» **REQUIRED WORK**
Present the count of lines in the entries below that hold "structural", and present nothing else.

[DATA — start]

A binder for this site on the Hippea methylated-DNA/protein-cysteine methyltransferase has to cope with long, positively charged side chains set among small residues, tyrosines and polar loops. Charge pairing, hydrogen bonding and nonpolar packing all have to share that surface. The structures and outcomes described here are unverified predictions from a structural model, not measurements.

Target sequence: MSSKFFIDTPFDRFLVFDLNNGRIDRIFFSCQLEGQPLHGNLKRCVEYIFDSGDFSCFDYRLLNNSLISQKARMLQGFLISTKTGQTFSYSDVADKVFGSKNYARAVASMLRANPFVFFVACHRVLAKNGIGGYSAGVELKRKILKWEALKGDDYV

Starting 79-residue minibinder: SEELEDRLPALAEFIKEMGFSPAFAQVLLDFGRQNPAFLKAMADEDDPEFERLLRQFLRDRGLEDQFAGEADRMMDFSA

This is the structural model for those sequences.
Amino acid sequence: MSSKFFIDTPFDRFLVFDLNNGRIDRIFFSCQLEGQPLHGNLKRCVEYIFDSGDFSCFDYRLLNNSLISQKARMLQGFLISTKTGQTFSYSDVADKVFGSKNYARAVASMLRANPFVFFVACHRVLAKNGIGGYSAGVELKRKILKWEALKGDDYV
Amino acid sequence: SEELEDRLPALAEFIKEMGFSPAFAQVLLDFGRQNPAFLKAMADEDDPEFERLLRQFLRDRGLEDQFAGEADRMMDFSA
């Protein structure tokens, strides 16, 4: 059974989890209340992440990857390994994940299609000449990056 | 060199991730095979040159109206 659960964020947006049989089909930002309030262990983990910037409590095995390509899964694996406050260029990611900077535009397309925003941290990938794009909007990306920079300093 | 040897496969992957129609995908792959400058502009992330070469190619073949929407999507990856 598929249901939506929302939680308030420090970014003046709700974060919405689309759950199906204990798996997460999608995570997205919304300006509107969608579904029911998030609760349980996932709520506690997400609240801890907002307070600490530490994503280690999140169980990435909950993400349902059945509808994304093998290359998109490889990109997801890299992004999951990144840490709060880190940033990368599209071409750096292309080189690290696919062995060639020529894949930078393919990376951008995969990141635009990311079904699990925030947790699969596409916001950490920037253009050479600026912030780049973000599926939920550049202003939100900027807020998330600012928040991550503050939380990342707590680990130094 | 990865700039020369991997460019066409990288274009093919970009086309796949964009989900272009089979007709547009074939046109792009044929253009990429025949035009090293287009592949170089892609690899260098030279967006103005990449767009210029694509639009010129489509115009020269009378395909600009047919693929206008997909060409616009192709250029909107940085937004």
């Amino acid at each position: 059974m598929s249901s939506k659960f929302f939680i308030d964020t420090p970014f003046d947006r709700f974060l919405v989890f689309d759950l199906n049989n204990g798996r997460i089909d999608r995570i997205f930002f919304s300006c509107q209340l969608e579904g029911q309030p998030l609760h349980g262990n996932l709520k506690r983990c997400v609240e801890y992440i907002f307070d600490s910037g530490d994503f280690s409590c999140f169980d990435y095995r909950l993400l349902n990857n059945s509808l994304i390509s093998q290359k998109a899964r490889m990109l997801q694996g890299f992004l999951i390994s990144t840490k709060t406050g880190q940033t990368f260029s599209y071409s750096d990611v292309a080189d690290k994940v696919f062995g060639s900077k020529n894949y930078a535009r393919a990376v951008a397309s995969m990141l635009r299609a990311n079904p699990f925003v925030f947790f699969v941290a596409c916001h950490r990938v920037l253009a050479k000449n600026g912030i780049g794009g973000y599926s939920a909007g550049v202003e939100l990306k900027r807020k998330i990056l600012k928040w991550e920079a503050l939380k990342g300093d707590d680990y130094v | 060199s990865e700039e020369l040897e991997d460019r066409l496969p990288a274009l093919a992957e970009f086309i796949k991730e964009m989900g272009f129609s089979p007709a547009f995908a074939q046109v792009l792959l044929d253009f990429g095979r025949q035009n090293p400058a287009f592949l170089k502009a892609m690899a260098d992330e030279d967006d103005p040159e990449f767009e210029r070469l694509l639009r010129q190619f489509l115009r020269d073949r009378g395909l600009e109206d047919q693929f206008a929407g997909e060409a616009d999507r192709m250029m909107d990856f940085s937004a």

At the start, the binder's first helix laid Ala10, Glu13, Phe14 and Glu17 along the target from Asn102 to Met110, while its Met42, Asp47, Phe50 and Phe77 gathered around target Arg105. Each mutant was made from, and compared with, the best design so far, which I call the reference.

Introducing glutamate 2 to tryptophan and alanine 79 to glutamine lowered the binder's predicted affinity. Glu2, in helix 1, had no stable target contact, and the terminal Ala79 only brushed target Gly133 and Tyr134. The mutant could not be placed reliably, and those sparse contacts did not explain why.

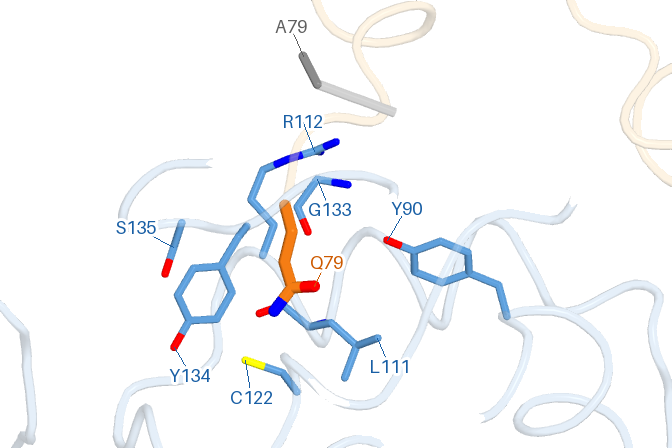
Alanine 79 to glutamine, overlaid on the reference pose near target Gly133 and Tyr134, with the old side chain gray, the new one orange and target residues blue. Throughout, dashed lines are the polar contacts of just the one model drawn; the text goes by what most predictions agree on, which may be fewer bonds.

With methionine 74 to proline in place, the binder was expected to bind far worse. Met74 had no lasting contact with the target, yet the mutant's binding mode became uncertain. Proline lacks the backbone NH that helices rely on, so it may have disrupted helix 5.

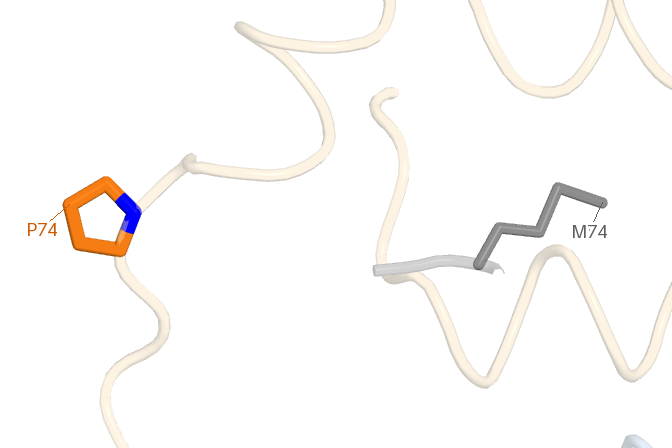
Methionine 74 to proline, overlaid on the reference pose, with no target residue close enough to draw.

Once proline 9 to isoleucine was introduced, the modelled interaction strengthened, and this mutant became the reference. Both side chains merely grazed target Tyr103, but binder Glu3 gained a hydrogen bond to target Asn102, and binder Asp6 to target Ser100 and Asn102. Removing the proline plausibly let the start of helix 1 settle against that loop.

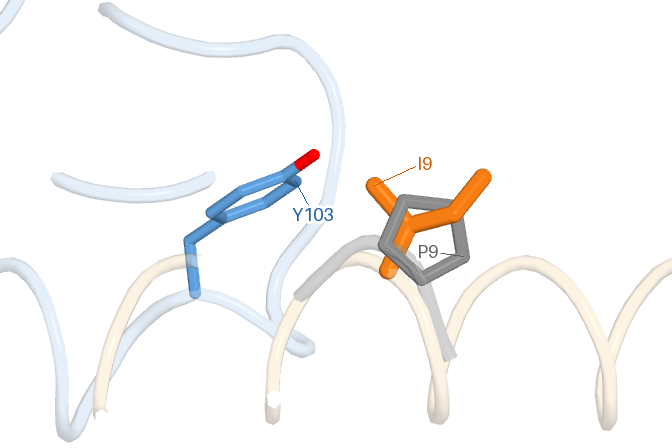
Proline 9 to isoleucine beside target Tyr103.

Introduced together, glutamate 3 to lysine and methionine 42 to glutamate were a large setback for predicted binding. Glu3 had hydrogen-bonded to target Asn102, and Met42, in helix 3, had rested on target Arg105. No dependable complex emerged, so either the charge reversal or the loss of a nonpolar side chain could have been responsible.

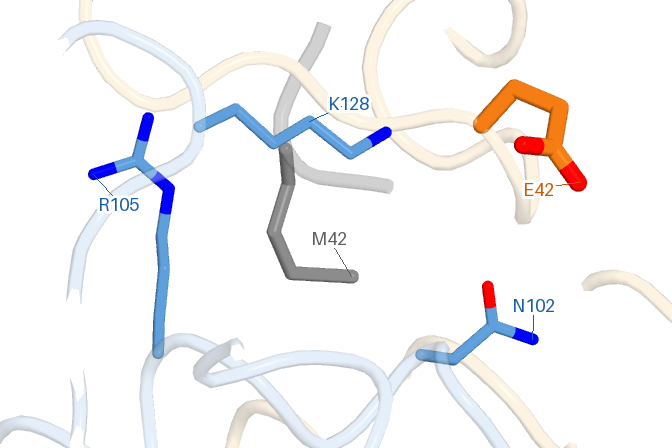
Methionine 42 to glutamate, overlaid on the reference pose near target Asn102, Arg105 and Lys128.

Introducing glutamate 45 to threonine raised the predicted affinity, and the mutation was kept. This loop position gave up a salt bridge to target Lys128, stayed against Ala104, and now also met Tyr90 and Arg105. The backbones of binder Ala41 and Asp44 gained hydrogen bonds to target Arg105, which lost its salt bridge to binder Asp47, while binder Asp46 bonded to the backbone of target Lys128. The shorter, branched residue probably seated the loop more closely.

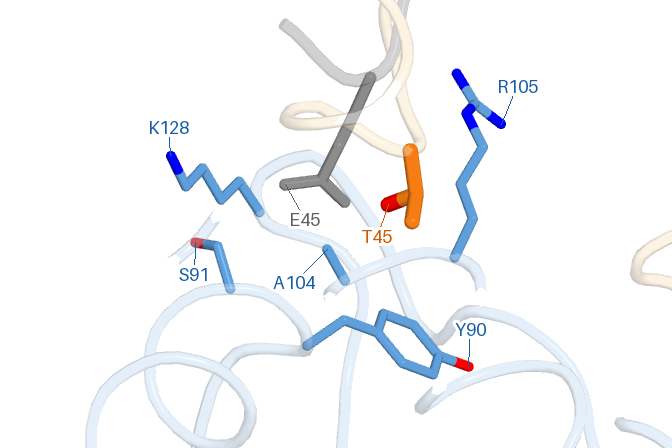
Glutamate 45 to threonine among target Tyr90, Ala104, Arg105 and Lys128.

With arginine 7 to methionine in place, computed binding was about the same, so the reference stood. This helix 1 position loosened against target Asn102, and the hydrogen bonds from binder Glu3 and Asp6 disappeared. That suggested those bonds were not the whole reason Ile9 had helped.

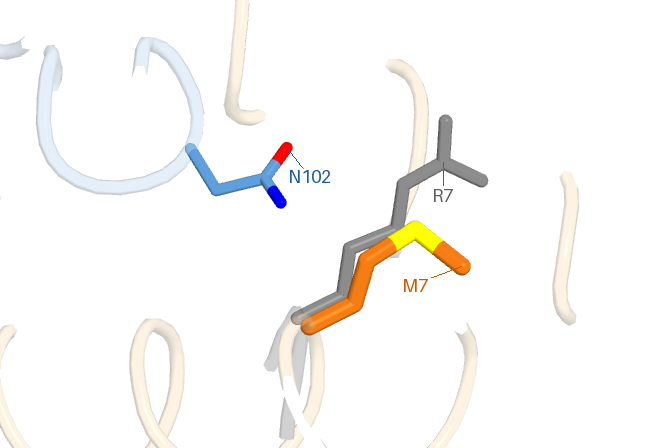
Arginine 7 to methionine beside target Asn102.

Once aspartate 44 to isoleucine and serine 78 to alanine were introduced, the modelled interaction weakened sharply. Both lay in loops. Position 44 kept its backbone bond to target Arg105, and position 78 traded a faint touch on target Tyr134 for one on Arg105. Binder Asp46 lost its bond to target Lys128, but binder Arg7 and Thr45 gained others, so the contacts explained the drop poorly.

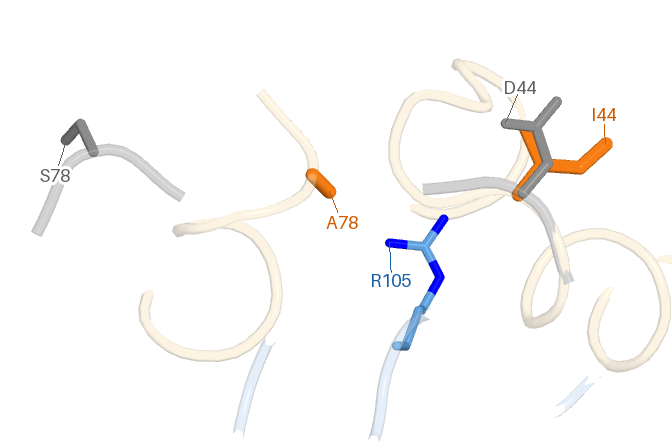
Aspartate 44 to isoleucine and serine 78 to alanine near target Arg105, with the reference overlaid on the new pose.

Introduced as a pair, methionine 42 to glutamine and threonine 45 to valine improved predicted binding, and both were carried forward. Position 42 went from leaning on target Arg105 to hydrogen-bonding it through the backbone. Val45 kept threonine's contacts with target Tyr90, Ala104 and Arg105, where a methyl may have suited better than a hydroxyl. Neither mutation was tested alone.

[DATA — finish]

» **ANSWER TO THE PROBLEM**
2